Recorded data
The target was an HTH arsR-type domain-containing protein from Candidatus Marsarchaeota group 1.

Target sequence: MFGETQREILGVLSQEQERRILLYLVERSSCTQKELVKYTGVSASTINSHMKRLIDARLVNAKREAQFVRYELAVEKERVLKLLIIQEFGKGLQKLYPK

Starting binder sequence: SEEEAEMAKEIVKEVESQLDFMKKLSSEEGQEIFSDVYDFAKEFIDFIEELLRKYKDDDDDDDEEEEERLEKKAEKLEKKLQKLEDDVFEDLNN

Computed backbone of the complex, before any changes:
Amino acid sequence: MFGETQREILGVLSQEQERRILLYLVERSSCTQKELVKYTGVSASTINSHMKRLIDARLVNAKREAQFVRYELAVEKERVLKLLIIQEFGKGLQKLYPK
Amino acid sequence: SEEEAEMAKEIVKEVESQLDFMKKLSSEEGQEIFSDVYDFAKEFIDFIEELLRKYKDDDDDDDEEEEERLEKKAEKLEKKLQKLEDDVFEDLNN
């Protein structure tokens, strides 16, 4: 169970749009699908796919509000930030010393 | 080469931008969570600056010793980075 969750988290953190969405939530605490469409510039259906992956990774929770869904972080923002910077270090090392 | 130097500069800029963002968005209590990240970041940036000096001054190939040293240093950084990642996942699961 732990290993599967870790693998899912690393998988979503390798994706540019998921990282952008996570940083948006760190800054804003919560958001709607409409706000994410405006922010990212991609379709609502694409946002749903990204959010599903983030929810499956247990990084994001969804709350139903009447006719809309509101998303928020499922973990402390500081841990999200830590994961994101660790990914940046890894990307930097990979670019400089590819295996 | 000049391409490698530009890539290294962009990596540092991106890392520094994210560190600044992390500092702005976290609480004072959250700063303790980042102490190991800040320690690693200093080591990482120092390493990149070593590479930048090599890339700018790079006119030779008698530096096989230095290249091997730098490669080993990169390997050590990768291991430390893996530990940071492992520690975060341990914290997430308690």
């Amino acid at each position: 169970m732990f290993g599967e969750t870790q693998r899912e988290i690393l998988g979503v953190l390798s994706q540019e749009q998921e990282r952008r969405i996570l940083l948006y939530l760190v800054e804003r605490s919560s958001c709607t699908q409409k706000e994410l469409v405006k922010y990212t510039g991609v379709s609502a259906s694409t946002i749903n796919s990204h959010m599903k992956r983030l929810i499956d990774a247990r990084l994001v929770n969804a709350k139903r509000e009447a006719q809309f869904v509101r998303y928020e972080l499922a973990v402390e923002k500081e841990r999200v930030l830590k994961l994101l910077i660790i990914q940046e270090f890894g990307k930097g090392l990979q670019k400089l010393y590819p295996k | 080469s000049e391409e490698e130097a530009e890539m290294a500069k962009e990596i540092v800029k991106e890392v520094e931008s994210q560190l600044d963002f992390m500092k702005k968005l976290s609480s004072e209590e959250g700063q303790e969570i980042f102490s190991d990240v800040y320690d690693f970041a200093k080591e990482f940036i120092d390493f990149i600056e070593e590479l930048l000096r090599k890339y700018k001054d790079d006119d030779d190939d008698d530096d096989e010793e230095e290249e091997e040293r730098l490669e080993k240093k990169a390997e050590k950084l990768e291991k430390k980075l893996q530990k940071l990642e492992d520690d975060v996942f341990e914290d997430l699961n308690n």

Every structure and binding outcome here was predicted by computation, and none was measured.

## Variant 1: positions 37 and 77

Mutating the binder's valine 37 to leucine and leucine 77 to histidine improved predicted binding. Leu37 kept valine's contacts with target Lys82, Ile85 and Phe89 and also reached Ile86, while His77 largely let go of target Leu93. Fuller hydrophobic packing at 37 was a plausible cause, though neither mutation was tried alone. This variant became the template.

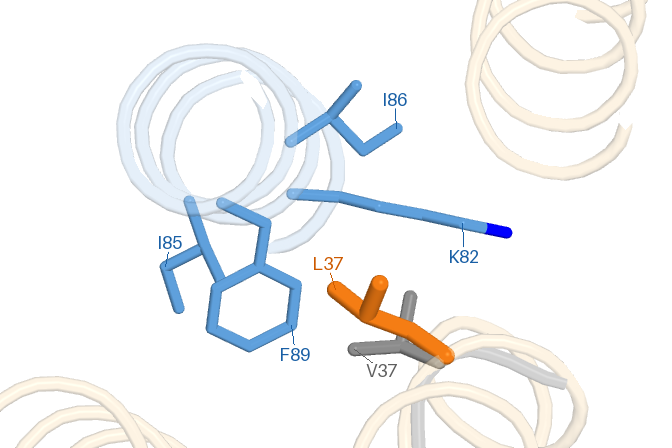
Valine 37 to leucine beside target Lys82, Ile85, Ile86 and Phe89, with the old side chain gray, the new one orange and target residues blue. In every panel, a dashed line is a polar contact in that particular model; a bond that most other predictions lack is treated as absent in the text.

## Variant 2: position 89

What the task requires
Your reply should be the entries copied exactly, with all images omitted.

Response box
The target was an HTH arsR-type domain-containing protein from Candidatus Marsarchaeota group 1.

Target sequence: MFGETQREILGVLSQEQERRILLYLVERSSCTQKELVKYTGVSASTINSHMKRLIDARLVNAKREAQFVRYELAVEKERVLKLLIIQEFGKGLQKLYPK

Starting binder sequence: SEEEAEMAKEIVKEVESQLDFMKKLSSEEGQEIFSDVYDFAKEFIDFIEELLRKYKDDDDDDDEEEEERLEKKAEKLEKKLQKLEDDVFEDLNN

Computed backbone of the complex, before any changes:
Amino acid sequence: MFGETQREILGVLSQEQERRILLYLVERSSCTQKELVKYTGVSASTINSHMKRLIDARLVNAKREAQFVRYELAVEKERVLKLLIIQEFGKGLQKLYPK
Amino acid sequence: SEEEAEMAKEIVKEVESQLDFMKKLSSEEGQEIFSDVYDFAKEFIDFIEELLRKYKDDDDDDDEEEEERLEKKAEKLEKKLQKLEDDVFEDLNN
């Protein structure tokens, strides 16, 4: 169970749009699908796919509000930030010393 | 080469931008969570600056010793980075 969750988290953190969405939530605490469409510039259906992956990774929770869904972080923002910077270090090392 | 130097500069800029963002968005209590990240970041940036000096001054190939040293240093950084990642996942699961 732990290993599967870790693998899912690393998988979503390798994706540019998921990282952008996570940083948006760190800054804003919560958001709607409409706000994410405006922010990212991609379709609502694409946002749903990204959010599903983030929810499956247990990084994001969804709350139903009447006719809309509101998303928020499922973990402390500081841990999200830590994961994101660790990914940046890894990307930097990979670019400089590819295996 | 000049391409490698530009890539290294962009990596540092991106890392520094994210560190600044992390500092702005976290609480004072959250700063303790980042102490190991800040320690690693200093080591990482120092390493990149070593590479930048090599890339700018790079006119030779008698530096096989230095290249091997730098490669080993990169390997050590990768291991430390893996530990940071492992520690975060341990914290997430308690």
């Amino acid at each position: 169970m732990f290993g599967e969750t870790q693998r899912e988290i690393l998988g979503v953190l390798s994706q540019e749009q998921e990282r952008r969405i996570l940083l948006y939530l760190v800054e804003r605490s919560s958001c709607t699908q409409k706000e994410l469409v405006k922010y990212t510039g991609v379709s609502a259906s694409t946002i749903n796919s990204h959010m599903k992956r983030l929810i499956d990774a247990r990084l994001v929770n969804a709350k139903r509000e009447a006719q809309f869904v509101r998303y928020e972080l499922a973990v402390e923002k500081e841990r999200v930030l830590k994961l994101l910077i660790i990914q940046e270090f890894g990307k930097g090392l990979q670019k400089l010393y590819p295996k | 080469s000049e391409e490698e130097a530009e890539m290294a500069k962009e990596i540092v800029k991106e890392v520094e931008s994210q560190l600044d963002f992390m500092k702005k968005l976290s609480s004072e209590e959250g700063q303790e969570i980042f102490s190991d990240v800040y320690d690693f970041a200093k080591e990482f940036i120092d390493f990149i600056e070593e590479l930048l000096r090599k890339y700018k001054d790079d006119d030779d190939d008698d530096d096989e010793e230095e290249e091997e040293r730098l490669e080993k240093k990169a390997e050590k950084l990768e291991k430390k980075l893996q530990k940071l990642e492992d520690d975060v996942f341990e914290d997430l699961n308690n």

Every structure and binding outcome here was predicted by computation, and none was measured.

## Variant 1: positions 37 and 77

Mutating the binder's valine 37 to leucine and leucine 77 to histidine improved predicted binding. Leu37 kept valine's contacts with target Lys82, Ile85 and Phe89 and also reached Ile86, while His77 largely let go of target Leu93. Fuller hydrophobic packing at 37 was a plausible cause, though neither mutation was tried alone. This variant became the template.

Valine 37 to leucine beside target Lys82, Ile85, Ile86 and Phe89, with the old side chain gray, the new one orange and target residues blue. In every panel, a dashed line is a polar contact in that particular model; a bond that most other predictions lack is treated as absent in the text.

## Variant 2: position 89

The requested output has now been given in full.